The finals days of the semester are here and finals are quickly approaching. Students, faculty and staff are tired and ready for a break, but the past week has caused anxiety for many. Last week, the campus community  experienced two back-to-back bomb threats. While the threats were “non-credible,” UTSA did not communicate to its students in the most effective way.

UTSA received the first of the threats Monday night. Students found out about the situation via social media. The UTSA Office of Emergency Management later sent out an alert informing the community about the bomb threat. In a Snapchat video, students were seen standing around the Sombrilla near the JPL. Even if the threat was described by UTSA PD as “non-credible,” there should have been a greater distance between students and the building in case of an emergency.

It was surprising an official alert from UTSA took so long to circulate; instead, students were sharing and tweeting about the situation. UTSA was also updating students via Twitter. Had I never jumped on Twitter, I would not have found out about the possible emergency. Eventually, the campus sent alerts via email, text message and social media, but it was much later and felt like forever after the incident was reported on social media. The university alert system did not deliver the message about the incident in a timely manner.

Tuesday night, there was a second threat; this time the MH was the target. While it felt that this incident was reported sooner, Twitter was the first platform to break the news to community members.

The messages sent each night were different. The message from the JPL stated, “JPL evacuated due to bomb threat, believed to be non-credible.
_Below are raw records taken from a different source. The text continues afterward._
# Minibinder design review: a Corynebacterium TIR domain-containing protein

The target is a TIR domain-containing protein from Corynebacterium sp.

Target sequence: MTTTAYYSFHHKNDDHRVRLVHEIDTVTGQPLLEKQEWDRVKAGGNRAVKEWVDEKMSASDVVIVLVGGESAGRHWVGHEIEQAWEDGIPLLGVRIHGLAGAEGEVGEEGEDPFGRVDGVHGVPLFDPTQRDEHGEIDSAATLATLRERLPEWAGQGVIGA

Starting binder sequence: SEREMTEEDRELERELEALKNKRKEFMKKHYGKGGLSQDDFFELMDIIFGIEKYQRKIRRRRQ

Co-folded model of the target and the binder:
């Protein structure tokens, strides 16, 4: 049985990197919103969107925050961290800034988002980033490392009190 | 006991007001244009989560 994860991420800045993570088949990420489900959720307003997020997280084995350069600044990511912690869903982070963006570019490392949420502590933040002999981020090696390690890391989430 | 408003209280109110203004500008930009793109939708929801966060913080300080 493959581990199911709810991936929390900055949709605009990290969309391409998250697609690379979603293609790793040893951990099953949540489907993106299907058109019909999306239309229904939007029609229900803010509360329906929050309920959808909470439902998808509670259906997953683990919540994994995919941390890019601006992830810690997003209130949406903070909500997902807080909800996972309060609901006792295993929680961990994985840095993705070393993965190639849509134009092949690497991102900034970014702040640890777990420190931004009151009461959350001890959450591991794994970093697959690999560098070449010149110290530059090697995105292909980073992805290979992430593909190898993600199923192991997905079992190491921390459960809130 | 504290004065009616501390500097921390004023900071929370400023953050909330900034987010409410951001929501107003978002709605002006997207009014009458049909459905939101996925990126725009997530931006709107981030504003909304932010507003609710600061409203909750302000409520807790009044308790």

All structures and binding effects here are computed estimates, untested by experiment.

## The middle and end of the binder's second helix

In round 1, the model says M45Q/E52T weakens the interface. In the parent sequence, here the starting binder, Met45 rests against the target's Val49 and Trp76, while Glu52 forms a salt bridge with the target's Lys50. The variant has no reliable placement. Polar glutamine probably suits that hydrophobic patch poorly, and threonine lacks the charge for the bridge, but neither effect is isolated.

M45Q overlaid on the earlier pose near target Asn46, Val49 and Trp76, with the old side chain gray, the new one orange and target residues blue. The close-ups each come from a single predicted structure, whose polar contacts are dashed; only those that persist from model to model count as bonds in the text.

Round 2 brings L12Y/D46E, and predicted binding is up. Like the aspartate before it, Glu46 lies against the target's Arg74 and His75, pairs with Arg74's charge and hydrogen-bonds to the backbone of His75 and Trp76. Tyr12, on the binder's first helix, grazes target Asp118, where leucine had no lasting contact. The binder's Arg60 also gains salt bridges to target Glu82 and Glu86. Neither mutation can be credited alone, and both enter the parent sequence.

Once PD clears JPL, building will reopen.  Updates on Twitter @UTSA,”  versus the more serious MH alert, “Bomb threat reported in the MH Building. Please avoid the MH Building until further notice. More info to be posted at the Campus Alerts website at” The two messages convey different attitudes about the bomb threats. Was one threat more credible than the other?
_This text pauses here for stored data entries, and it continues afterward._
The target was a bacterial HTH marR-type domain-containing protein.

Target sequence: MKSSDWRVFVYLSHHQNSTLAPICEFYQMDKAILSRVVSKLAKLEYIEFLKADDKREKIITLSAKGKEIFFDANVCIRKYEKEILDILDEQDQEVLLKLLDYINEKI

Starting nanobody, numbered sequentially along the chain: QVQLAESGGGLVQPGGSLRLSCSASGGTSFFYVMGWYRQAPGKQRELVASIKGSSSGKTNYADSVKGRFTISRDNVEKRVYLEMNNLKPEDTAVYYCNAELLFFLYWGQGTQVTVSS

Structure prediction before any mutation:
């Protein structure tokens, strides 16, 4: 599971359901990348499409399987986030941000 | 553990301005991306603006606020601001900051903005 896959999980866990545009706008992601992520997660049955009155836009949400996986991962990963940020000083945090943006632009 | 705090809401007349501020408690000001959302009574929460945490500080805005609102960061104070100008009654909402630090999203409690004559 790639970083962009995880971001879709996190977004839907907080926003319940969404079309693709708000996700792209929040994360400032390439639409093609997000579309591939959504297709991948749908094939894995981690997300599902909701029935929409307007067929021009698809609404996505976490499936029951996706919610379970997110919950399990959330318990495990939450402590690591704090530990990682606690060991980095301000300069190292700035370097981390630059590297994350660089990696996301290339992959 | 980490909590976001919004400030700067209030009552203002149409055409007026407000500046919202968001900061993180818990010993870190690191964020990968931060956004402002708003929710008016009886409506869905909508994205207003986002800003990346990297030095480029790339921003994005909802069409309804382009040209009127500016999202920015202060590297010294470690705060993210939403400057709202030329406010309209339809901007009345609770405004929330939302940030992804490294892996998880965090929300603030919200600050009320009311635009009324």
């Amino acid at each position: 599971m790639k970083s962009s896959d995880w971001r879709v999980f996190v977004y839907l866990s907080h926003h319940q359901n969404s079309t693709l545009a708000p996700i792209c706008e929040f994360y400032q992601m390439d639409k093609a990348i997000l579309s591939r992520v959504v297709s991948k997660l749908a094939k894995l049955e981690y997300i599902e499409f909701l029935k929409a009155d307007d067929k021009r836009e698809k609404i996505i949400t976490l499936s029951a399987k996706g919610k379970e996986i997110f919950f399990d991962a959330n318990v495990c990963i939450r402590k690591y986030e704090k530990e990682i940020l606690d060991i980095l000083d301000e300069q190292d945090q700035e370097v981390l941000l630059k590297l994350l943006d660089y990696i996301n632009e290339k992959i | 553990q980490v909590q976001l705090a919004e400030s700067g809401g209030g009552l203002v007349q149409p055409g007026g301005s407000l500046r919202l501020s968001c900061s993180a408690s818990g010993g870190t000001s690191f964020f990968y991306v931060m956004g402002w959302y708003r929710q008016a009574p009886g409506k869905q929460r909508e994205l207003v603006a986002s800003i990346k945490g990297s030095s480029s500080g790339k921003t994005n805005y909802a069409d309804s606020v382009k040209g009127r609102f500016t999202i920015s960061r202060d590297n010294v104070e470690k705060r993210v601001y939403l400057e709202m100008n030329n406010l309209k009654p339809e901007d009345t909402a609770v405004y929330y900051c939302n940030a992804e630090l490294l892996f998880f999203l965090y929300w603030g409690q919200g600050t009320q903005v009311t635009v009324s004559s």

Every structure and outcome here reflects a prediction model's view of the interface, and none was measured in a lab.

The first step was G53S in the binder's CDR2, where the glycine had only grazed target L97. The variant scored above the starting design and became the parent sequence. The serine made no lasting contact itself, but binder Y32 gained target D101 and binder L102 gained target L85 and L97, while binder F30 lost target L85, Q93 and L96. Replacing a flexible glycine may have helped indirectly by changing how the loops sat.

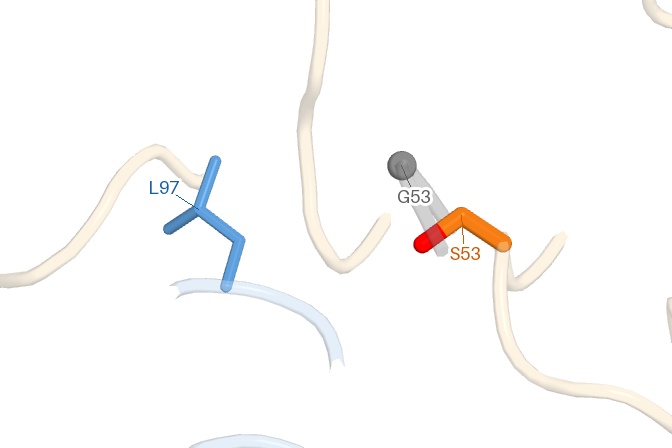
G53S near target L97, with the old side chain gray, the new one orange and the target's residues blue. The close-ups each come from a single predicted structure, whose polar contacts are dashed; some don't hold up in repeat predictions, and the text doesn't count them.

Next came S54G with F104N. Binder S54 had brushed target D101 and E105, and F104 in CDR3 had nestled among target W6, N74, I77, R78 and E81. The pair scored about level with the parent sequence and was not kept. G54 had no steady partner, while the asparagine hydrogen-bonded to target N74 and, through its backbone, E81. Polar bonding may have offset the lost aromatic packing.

All threats should be taken seriously. While UTSA responded, the alert system the university used to communicate was not effective. Social media is useful because students can send out information, but the risk of being misinformed can create chaos within the student body.
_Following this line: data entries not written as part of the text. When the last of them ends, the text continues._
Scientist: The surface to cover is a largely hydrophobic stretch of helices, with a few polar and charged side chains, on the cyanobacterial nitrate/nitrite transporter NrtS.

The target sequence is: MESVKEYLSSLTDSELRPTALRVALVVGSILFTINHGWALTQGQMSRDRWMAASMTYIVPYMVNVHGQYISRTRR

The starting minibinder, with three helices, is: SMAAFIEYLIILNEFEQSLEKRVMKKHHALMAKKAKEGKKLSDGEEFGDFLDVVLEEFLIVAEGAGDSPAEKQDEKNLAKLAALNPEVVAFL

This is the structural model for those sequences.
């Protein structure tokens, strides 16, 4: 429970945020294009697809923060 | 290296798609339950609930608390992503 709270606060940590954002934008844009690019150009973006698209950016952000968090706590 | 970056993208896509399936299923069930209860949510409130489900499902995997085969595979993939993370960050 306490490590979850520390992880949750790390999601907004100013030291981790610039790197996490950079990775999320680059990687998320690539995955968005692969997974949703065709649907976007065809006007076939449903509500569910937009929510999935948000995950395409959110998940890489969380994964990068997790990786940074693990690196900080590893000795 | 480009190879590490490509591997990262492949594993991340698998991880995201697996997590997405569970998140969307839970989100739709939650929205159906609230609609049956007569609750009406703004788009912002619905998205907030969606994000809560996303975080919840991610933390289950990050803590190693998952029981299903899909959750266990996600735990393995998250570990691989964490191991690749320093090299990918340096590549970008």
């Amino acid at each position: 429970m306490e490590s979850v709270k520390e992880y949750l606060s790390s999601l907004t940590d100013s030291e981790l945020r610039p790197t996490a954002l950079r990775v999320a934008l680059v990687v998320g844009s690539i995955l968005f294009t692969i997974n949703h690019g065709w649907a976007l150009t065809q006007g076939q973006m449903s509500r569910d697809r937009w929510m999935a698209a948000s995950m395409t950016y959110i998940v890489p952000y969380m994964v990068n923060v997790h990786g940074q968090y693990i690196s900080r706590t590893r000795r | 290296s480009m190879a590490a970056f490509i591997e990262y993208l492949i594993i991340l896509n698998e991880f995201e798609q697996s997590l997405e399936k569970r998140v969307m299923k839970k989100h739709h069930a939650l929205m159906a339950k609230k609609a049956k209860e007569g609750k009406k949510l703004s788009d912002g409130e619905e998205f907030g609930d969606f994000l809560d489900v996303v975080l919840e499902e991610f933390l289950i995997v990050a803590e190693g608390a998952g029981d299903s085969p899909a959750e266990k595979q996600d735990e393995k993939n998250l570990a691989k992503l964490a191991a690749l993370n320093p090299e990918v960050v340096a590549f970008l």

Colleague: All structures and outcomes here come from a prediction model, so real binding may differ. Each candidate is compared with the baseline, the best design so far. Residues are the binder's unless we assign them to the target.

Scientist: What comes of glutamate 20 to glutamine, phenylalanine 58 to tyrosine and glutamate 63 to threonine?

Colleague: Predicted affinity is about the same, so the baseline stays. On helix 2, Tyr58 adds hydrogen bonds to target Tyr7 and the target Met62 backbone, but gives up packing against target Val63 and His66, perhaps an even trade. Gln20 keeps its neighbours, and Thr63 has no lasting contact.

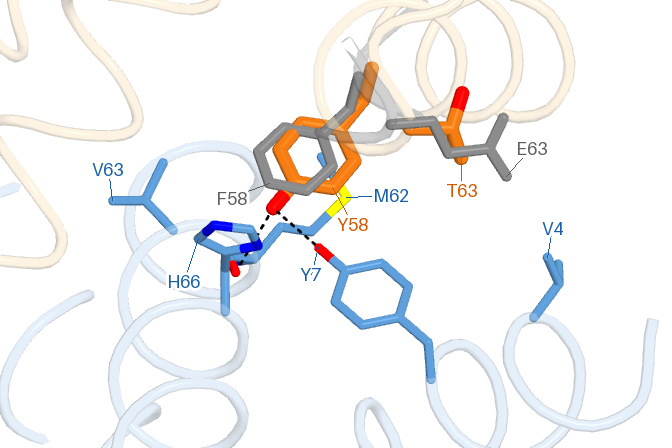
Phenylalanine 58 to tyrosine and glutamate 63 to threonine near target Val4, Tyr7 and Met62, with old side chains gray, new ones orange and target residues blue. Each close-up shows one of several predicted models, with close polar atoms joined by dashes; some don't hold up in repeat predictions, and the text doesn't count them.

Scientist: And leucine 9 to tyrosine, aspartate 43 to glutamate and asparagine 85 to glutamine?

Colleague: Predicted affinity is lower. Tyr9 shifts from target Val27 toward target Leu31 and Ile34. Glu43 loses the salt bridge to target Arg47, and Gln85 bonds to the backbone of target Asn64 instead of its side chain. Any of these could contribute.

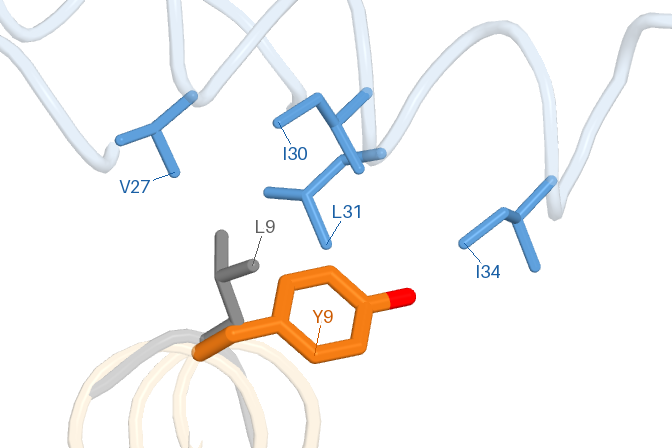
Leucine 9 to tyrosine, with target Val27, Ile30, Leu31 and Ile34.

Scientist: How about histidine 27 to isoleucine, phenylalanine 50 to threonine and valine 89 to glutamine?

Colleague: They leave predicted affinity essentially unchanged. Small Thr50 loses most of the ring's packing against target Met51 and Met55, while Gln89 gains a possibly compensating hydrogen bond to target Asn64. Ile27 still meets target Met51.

Scrolling through tweets, some students cracked jokes about the situations, but others were worried and confused as to why they had not received an alert from UTSA. While social media was a key player in keeping the community up to date, there are students, staff and faculty members who do not have a Twitter account. According to the UTSA campus alert website, “UTSA has an advanced emergency notification system to send alerts via text or voice and email to students faculty and staff.”  Some students report never receiving an email or a text message.

Wednesday, after the MH threat, President Reyes responded with a message urging the community to remain vigilant and continue their everyday routines.

Reyes’ message stated, “At times like this, I urge you to remember, hatred wins when we live in fear. I refuse to let either one determine what we do as a university.” His response was reassuring, but it does not address the fact that students and staff were not alerted in a timely manner.

UTSA has “extensive safety protocols… in place and countless individuals work tirelessly to ensure that your experiences at UTSA are good ones,” Reyes’ message stated, but nothing was said about that failure of communication.

“Our emergency notification system enables us to rapidly send notifications to all registered students, faculty, and staff in the event of an emergency,” states ASAP, but is there a way to get the notification out to everyone, even if they are not registered? Whether the issue was preparedness or there was a snag in the chain of communication, there must be a way to effectively warn students about potential emergencies. Blackboard Learn is able to notify students immediately when a grade is posted, why can’t students receive the same speedy information regarding potentially dangerous situations?

Threats are inevitable; therefore, it is important to have reliable communication between UTSA, students and staff to avoid surprise and panic in serious situations. With recent events, UTSA needs to re-evaluate its communication methods to ensure all future alerts are sent in a timely manner and received immediately.